Je n'ai pas le soutien de certains de mes proches, mais est ce si utile finalement quand il sagit de se laisser porter par ce qui émane du ventre? D'autres ont peur pour moi, mais pourquoi écouter leur peur quand je tente de ne pas écouter la mienne? ... Et puis il y a les réactions de celles à qui je dis non ... J'assume, les remontrances, les scènes, les reproches, les grincement de dents. J'y suis habituée. J'ai déjà si souvent crevé des coeurs avec ma façon de prendre tout à la légère... Mais je sais ce que je veux. Que l'on se réjouisse ou pas pour moi, je vais là où mon instinct me porte. Parce que j'y crois.

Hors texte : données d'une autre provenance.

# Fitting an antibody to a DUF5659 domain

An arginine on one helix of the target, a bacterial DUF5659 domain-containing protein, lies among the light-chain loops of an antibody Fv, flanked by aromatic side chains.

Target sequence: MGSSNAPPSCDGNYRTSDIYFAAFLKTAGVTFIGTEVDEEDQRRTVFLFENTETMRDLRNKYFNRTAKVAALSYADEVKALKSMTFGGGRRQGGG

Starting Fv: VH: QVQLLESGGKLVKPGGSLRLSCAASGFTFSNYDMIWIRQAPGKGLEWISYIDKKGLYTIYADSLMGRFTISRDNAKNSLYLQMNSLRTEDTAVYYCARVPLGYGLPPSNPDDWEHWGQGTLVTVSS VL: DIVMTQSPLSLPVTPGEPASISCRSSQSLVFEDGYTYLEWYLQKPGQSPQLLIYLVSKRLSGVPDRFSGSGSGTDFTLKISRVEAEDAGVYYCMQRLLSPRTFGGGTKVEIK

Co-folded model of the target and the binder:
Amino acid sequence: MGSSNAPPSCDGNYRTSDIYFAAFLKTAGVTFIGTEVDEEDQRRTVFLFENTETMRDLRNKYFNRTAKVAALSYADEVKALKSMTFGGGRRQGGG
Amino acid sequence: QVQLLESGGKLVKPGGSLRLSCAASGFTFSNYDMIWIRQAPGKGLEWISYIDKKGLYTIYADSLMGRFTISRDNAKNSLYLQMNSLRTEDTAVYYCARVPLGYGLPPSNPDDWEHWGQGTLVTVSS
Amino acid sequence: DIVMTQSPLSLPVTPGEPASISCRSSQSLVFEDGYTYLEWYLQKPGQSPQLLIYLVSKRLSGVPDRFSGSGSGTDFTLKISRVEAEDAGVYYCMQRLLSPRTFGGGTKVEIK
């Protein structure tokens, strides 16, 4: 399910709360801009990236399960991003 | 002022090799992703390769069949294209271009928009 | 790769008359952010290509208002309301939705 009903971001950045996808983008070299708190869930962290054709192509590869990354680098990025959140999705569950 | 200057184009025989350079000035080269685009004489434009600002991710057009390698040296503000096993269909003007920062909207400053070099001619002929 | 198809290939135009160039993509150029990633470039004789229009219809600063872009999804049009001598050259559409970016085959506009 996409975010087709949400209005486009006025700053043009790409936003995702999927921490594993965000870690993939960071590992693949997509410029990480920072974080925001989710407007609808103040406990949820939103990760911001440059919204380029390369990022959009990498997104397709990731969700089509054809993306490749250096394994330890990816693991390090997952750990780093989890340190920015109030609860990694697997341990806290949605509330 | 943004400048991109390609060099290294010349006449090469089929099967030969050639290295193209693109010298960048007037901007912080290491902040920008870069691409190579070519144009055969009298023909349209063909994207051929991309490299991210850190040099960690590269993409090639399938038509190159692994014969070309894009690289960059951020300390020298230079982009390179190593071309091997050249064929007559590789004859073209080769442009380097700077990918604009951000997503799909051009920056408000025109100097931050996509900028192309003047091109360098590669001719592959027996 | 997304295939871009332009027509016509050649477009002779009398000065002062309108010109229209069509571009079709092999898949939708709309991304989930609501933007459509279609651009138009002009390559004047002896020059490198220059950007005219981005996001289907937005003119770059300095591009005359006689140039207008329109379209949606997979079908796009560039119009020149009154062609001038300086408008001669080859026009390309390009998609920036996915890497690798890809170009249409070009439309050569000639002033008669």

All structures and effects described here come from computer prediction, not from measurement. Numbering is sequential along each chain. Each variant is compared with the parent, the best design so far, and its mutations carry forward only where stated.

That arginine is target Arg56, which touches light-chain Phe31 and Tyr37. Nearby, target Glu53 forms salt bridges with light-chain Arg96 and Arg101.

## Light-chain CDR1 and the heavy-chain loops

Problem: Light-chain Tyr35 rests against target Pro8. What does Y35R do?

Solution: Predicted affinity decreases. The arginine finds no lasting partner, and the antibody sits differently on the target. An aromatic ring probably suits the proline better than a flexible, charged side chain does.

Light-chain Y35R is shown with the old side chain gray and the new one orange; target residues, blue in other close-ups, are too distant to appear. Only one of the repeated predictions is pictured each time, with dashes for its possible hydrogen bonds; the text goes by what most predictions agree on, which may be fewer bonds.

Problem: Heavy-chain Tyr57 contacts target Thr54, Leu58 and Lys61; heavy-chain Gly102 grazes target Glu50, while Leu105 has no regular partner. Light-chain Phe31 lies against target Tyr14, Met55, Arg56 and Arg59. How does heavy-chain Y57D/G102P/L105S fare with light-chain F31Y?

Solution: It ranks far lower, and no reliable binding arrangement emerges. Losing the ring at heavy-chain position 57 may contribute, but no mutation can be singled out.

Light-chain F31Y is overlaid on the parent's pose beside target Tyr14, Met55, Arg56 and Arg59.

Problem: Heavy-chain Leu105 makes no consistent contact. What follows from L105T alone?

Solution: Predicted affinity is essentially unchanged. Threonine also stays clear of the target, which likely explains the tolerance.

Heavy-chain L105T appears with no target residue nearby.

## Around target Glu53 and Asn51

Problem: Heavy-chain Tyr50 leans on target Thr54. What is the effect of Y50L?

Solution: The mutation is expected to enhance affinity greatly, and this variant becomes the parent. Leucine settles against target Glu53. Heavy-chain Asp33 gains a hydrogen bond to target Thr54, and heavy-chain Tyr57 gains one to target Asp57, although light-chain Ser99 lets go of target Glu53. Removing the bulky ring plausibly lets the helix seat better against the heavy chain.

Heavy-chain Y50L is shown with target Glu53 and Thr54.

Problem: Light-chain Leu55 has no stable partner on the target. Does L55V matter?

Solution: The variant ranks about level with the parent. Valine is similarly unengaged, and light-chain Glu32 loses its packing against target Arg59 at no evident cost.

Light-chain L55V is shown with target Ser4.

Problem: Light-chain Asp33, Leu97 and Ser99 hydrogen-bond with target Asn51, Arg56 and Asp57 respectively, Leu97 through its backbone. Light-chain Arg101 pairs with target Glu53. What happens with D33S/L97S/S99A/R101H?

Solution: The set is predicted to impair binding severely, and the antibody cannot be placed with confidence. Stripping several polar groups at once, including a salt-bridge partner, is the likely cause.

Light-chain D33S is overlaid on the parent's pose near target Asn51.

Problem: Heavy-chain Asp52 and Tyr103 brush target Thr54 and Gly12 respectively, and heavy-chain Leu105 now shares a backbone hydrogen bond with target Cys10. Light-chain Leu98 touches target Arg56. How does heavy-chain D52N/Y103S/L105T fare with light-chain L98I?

Oui j'y crois, alors je garde mes yeux dans les siens. Je ne fuis pas. Et tant pis cette agitation electrique qui survient tout le temps, c'est ça être en émoi. Je dois cesser de le prendre pour un viol. Je reste face à elle qui me fixe d'un air ... aimant? Même boiteuse? Faible? ... Oui ... Je n'avais pas compris les critiques. Je n'ai pas un problème de faiblesse, mais un souci de sincérité envers moi même. Alors bien sûr que j'y crois, puisque je crois de nouveau en moi. Je les aime ces yeux allumés, qui me montrent autre chose de moi. La Duchesse croit en moi, je dois y croire encore plus qu'elle ... à ma valeur de femme. Et c'est en m'aimant mieux que je peux l'aimer d'avantage.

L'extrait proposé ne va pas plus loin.